It’s been awhile since we wrote about the IRS’s ongoing efforts to collect taxes from U.S. taxpayers on income from outside the United States. Implementation of the Foreign Account Tax Compliance Act (FATCA) has raised the ante on those efforts in recent months.
FATCA has wide-ranging implications not only for individual taxpayers, but for foreign financial institutions that are increasingly required to share data with the IRS. Financial professionals in the U.S. and abroad are also seeking to sort out the nature of their obligations regarding offshore accounts.

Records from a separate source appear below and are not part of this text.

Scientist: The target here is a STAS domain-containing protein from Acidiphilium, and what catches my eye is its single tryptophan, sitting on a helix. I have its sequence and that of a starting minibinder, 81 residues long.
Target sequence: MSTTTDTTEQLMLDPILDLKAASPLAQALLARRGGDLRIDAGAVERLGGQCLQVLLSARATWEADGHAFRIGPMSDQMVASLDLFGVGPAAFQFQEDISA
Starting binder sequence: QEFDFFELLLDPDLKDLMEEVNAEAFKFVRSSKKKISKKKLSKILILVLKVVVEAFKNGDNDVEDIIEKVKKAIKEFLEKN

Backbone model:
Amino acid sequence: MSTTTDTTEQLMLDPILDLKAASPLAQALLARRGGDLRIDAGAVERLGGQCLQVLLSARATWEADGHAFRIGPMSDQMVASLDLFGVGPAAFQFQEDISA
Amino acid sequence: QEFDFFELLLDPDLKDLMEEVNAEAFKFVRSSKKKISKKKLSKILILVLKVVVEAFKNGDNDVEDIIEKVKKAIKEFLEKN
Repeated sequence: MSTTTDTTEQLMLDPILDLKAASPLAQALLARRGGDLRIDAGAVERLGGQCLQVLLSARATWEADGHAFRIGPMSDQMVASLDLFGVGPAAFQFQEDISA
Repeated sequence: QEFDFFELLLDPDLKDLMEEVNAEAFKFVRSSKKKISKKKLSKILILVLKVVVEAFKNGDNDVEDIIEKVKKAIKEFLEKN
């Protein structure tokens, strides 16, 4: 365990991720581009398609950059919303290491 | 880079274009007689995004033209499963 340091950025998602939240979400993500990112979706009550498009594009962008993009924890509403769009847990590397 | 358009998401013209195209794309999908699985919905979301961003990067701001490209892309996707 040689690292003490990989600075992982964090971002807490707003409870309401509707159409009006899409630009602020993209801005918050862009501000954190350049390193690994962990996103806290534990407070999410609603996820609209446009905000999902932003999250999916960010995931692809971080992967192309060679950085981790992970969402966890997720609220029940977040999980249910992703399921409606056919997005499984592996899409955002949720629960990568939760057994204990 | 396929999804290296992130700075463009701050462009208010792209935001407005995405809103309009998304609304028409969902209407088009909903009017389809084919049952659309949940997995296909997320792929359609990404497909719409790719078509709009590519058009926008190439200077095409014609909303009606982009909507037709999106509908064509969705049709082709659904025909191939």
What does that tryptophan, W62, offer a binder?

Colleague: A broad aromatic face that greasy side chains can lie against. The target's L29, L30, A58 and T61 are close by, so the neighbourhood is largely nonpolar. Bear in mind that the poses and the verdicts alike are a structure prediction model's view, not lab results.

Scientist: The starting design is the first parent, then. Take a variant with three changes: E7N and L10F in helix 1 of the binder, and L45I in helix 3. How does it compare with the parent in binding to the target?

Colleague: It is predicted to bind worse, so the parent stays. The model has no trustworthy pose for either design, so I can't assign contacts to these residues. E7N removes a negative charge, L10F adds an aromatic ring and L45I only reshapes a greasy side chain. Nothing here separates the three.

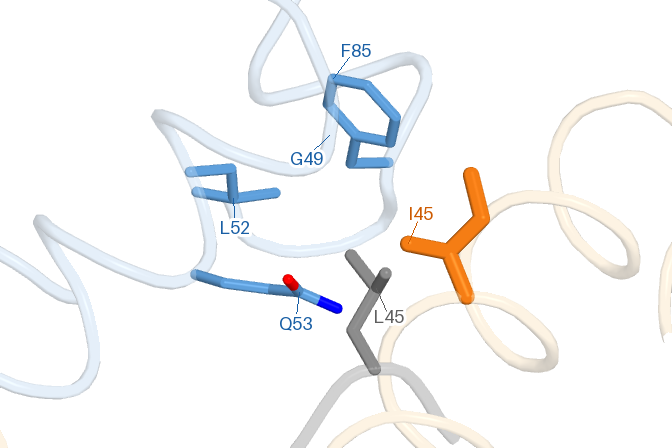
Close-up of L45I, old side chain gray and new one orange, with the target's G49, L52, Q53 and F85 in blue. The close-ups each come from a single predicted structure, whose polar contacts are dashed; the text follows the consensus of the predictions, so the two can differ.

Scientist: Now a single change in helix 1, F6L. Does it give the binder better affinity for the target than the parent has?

In today’s post, we will take note of a well-publicized story that highlights the extent to which U.S. authorities are willing to go in their attempt to tax foreign income.
The story features the high-profile mayor of London, Boris Johnson. Though Johnson has U.S. citizenship, he hasn’t lived in the U.S. since he was a small child. When the IRS tried to tax him on the sale of his home in Britain, Johnson went right to the press with his opposition.

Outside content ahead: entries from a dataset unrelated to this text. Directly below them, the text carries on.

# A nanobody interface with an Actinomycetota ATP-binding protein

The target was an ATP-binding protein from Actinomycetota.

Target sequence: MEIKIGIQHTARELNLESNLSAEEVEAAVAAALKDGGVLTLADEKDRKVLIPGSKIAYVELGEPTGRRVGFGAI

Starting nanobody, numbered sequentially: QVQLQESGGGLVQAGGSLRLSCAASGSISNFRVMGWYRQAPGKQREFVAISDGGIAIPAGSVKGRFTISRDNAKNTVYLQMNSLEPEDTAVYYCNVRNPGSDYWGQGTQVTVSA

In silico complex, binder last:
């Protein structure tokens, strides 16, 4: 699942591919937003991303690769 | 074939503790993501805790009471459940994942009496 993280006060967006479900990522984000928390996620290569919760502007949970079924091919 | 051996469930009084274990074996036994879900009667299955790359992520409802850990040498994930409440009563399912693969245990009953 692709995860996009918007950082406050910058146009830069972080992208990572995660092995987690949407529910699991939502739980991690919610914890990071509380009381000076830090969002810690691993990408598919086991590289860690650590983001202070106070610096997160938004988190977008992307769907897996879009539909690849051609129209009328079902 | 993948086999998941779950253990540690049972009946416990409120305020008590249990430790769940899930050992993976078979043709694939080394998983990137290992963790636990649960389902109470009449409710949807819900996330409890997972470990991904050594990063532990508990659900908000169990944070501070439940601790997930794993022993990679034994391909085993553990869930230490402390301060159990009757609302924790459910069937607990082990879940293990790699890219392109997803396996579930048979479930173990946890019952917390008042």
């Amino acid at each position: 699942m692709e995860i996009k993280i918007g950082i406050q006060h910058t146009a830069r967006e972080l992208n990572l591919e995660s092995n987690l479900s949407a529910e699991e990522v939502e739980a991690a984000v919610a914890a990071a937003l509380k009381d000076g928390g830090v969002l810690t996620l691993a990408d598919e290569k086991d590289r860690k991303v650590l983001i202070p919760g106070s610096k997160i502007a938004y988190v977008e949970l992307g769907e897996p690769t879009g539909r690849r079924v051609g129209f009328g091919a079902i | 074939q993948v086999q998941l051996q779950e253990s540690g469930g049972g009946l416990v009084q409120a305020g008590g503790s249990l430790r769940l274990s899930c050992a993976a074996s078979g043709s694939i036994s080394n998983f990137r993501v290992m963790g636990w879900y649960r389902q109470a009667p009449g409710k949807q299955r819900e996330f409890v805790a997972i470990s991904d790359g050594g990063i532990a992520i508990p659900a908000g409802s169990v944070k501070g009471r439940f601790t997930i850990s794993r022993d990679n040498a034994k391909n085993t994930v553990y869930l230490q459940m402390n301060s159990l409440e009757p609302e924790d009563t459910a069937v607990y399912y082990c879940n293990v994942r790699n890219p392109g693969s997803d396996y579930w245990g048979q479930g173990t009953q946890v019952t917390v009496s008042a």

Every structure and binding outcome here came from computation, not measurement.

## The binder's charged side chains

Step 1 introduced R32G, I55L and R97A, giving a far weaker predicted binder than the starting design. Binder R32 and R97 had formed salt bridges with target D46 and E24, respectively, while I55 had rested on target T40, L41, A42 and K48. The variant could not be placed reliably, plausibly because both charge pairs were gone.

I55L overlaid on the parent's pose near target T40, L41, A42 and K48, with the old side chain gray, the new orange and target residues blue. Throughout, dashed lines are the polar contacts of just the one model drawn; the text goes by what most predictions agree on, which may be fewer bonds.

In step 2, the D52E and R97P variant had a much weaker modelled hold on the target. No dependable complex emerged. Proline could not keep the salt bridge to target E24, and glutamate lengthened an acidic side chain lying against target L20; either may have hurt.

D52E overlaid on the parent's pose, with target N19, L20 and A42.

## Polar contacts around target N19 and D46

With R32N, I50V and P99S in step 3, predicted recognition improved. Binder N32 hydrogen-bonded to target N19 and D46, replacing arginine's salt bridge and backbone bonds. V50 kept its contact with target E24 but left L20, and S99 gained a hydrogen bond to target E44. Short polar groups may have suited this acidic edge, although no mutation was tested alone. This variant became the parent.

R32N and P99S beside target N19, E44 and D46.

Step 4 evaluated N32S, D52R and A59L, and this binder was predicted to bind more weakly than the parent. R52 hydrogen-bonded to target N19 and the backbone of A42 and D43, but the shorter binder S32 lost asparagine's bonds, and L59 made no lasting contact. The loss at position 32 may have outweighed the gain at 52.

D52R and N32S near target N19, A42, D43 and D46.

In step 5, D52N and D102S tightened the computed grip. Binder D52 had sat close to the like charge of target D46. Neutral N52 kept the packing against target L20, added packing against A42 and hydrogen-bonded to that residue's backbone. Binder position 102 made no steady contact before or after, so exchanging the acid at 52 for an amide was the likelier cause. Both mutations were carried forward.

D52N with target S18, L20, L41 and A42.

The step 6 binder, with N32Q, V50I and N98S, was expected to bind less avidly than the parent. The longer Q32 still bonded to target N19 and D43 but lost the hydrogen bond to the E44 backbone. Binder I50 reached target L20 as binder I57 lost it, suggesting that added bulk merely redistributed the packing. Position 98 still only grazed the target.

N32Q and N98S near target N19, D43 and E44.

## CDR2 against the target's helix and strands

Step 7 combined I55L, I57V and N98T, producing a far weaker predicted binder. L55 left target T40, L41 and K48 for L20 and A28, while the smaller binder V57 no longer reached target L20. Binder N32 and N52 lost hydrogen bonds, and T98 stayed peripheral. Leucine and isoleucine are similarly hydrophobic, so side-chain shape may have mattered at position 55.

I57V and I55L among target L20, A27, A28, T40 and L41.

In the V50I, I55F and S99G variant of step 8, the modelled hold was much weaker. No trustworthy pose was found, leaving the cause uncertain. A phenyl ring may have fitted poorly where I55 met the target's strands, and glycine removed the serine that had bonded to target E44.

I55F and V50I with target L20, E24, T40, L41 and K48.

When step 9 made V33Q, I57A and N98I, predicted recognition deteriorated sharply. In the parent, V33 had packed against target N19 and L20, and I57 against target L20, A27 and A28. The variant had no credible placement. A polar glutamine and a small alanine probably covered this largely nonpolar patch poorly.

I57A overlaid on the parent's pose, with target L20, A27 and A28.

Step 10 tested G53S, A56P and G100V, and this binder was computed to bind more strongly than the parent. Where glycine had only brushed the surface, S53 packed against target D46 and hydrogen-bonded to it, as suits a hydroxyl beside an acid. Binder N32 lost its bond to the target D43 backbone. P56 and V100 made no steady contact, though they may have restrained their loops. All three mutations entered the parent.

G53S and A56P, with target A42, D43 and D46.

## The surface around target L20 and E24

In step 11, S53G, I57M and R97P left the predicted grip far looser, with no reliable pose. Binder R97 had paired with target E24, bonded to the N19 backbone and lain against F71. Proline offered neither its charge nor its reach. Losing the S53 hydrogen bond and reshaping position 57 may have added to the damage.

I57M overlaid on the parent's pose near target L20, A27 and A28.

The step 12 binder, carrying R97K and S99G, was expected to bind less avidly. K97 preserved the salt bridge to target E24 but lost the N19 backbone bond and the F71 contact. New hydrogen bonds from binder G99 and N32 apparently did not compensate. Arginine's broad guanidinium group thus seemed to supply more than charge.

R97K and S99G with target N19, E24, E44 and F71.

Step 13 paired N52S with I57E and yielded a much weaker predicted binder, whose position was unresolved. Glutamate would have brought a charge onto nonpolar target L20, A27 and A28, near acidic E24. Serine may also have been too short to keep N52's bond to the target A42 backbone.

Mr. Johnson told National Public Radio that it is “outrageous” for the U.S. to tax its citizens on their worldwide income. The U.S. is the only country in the world that tries to do so.
FATCA has given U.S. authorities more tools to enforce this sweeping goal. Many Americans living abroad have given up their passports rather than comply. As we noted in our July 2 post, so have many green card holders.

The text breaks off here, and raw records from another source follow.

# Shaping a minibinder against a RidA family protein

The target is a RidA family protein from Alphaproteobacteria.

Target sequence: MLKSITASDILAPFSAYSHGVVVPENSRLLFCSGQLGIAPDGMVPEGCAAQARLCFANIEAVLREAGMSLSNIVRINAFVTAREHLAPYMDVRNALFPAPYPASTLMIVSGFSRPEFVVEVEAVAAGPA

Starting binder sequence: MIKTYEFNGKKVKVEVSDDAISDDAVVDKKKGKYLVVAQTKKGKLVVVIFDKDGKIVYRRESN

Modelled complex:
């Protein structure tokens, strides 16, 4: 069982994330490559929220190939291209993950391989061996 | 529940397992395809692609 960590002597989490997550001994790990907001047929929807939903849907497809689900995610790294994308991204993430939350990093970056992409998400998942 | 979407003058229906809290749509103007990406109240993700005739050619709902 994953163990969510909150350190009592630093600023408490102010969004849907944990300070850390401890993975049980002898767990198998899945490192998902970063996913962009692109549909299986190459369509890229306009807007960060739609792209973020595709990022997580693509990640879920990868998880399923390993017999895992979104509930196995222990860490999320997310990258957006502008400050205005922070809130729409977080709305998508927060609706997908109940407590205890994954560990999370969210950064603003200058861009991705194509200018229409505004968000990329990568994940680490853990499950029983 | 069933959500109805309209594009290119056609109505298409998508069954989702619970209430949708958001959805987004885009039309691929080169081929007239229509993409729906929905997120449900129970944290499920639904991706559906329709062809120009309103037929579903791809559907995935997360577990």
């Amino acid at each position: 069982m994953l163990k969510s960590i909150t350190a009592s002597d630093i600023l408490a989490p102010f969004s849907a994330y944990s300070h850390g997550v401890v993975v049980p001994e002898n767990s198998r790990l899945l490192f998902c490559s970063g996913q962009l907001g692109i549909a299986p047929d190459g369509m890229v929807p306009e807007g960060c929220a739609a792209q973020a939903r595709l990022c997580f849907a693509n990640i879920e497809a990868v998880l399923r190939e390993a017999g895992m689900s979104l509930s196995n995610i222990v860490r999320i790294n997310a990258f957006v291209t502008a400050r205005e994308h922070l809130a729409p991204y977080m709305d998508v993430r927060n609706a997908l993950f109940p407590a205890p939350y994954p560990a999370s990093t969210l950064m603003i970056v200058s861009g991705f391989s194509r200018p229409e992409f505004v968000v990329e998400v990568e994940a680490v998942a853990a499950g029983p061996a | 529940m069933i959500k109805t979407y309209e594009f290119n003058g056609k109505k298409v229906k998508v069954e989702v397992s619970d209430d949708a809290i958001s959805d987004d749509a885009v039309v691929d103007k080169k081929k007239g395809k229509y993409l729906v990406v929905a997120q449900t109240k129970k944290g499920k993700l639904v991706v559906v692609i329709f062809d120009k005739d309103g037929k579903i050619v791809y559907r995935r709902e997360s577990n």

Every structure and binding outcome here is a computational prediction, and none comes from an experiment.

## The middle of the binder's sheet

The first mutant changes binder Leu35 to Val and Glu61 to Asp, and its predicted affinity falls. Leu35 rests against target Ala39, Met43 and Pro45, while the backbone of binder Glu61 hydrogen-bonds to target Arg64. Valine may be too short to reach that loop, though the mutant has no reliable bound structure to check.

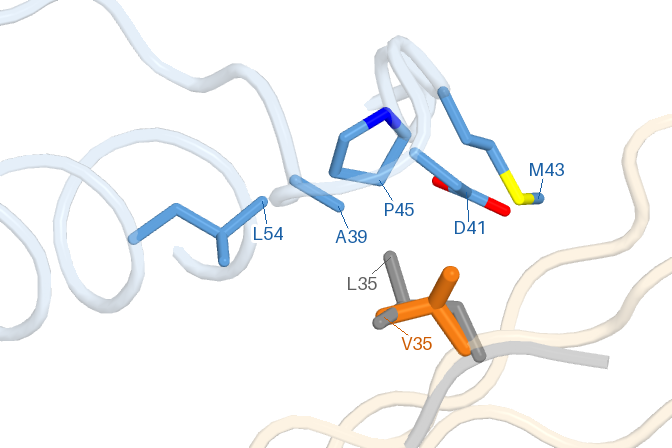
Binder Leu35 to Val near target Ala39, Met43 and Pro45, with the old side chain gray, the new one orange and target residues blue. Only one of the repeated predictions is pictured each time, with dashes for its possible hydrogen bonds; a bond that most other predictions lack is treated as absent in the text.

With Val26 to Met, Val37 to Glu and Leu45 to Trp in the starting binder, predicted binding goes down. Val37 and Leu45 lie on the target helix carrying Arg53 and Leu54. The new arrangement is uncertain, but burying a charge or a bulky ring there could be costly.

Many U.S. expatriates support Johnson in his conflict with the IRS. In Canada, some of these expats have even taken the step of making a court challenge to FATCA. They contend that their government does not have the authority to give information to the IRS about the privately held bank accounts of U.S. citizens living in Canada.
There are more than one million of these U.S. expats in Canada. The issue of worldwide taxation raised by Boris Johnson’s case therefore goes far beyond the capital gains taxes owed by one person. It is an issue that affects millions of people around the world.